REQUIRED ACTION
Copy out each line of the entries below in which the string "Weissella" appears.
(EXTRACTED RECORDS begins)
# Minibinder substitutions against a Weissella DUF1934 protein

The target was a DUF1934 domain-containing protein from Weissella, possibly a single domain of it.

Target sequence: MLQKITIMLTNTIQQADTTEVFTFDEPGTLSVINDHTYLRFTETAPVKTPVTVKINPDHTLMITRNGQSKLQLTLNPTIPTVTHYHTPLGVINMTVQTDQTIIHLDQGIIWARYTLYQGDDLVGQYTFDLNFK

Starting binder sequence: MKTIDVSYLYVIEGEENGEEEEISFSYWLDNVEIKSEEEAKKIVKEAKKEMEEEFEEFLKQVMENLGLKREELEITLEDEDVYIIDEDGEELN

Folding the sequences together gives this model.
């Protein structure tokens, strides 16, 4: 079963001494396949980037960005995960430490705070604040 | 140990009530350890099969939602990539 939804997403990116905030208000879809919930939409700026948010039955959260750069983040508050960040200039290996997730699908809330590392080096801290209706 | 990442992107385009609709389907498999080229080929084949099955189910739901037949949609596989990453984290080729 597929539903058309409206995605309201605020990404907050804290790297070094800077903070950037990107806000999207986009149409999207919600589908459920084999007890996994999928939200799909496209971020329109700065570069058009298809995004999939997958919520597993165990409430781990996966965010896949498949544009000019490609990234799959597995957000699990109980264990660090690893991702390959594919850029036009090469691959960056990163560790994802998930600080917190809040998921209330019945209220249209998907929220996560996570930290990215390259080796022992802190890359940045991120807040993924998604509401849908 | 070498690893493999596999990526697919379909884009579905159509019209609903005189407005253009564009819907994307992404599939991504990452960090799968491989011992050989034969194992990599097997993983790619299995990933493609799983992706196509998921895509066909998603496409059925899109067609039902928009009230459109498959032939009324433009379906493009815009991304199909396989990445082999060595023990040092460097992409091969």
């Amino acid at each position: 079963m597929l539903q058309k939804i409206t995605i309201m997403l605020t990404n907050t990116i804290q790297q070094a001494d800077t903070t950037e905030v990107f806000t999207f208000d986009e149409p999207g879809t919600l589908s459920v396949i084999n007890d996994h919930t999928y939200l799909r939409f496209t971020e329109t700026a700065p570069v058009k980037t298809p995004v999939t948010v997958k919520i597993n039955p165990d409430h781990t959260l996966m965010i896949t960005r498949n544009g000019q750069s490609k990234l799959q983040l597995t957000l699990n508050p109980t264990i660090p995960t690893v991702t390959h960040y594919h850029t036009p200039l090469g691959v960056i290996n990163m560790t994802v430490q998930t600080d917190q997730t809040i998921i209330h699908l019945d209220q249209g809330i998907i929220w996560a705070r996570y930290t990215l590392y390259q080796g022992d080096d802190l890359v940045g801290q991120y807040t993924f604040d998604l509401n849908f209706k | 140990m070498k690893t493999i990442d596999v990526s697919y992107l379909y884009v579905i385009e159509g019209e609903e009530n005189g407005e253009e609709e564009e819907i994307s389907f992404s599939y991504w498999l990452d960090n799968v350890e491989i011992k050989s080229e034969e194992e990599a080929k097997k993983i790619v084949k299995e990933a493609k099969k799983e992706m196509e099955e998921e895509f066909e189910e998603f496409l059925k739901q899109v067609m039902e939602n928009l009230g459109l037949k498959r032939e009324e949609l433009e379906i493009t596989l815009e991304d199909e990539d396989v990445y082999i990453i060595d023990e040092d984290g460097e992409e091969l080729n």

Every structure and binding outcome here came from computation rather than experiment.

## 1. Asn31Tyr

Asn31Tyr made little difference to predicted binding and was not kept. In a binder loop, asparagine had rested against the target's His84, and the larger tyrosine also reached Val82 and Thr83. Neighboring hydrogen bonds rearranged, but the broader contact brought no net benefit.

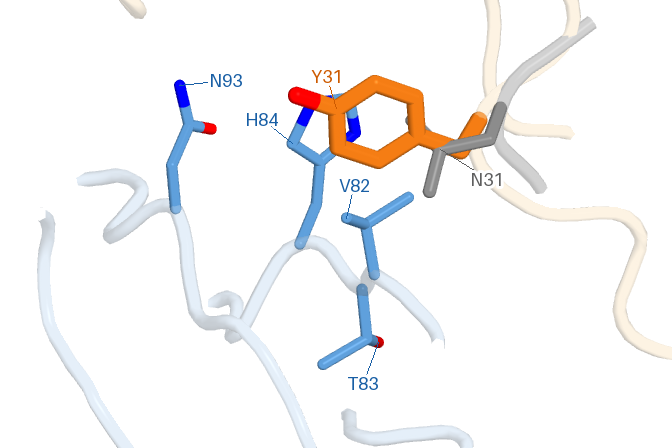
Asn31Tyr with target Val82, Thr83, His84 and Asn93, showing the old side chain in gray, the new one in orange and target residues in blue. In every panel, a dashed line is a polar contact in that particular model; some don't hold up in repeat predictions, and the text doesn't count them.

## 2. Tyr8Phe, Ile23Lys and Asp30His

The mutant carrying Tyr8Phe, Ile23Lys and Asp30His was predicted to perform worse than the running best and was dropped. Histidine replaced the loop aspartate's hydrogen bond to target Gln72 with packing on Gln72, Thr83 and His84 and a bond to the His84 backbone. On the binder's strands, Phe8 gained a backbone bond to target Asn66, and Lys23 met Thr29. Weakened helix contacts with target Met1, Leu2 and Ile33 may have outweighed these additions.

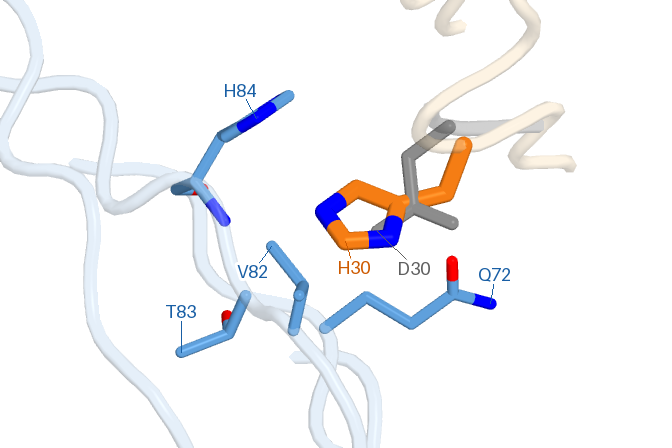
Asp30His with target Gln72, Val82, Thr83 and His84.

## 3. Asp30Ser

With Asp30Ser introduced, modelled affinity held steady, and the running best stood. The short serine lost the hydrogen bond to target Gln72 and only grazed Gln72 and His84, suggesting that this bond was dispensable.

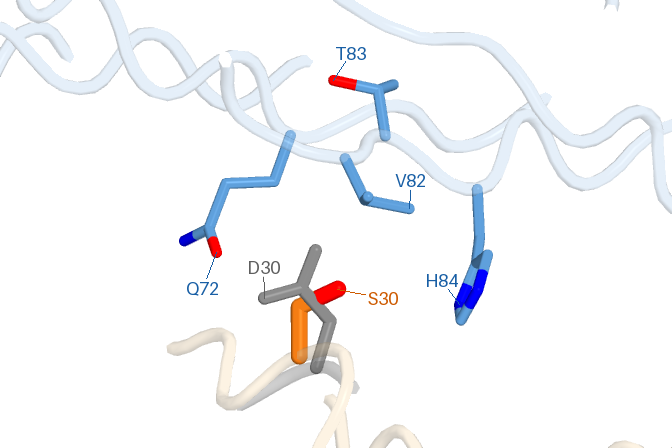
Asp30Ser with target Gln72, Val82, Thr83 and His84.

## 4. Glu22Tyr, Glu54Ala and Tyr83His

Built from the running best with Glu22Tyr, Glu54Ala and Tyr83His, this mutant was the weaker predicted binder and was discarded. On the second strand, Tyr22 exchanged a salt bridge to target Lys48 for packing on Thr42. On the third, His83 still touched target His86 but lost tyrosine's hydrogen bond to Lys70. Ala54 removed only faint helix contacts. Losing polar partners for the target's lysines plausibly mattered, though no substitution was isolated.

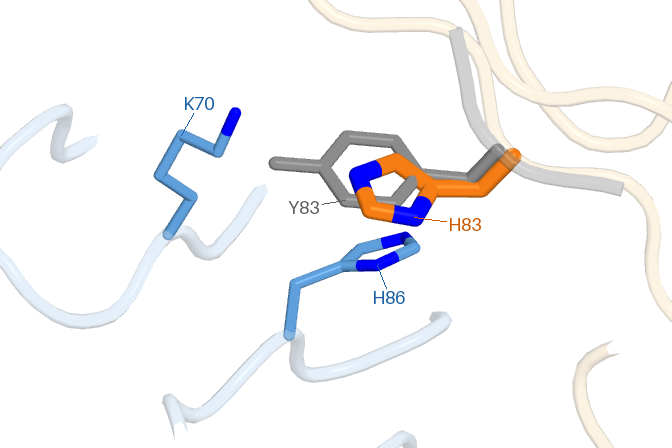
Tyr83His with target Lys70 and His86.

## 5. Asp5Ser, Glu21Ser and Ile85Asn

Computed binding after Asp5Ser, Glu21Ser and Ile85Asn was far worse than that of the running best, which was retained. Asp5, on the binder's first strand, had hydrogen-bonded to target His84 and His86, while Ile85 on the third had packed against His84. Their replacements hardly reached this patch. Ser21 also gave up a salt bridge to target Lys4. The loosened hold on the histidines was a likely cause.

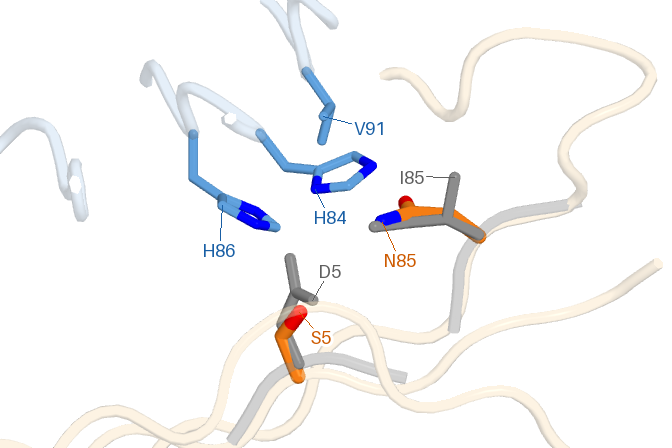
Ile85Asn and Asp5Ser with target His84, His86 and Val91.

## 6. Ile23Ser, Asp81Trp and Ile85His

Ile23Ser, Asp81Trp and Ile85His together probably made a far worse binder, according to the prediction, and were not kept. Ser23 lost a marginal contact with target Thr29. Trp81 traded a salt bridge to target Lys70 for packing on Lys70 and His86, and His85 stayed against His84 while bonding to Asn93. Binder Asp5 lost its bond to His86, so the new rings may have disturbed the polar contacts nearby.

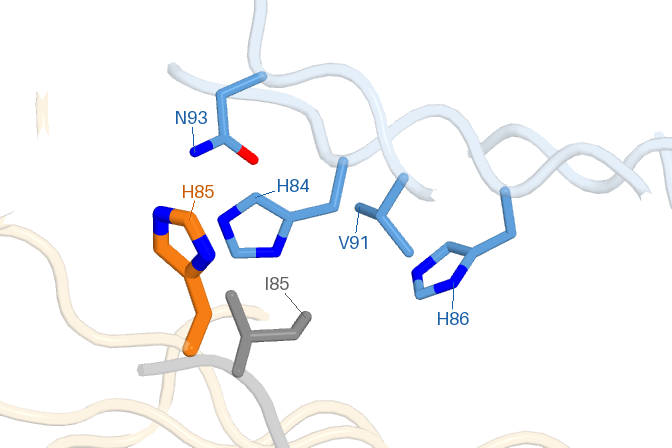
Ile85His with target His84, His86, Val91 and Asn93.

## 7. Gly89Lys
(EXTRACTED RECORDS ends)
FINISHED EXERCISE
# Minibinder substitutions against a Weissella DUF1934 protein
The target was a DUF1934 domain-containing protein from Weissella, possibly a single domain of it.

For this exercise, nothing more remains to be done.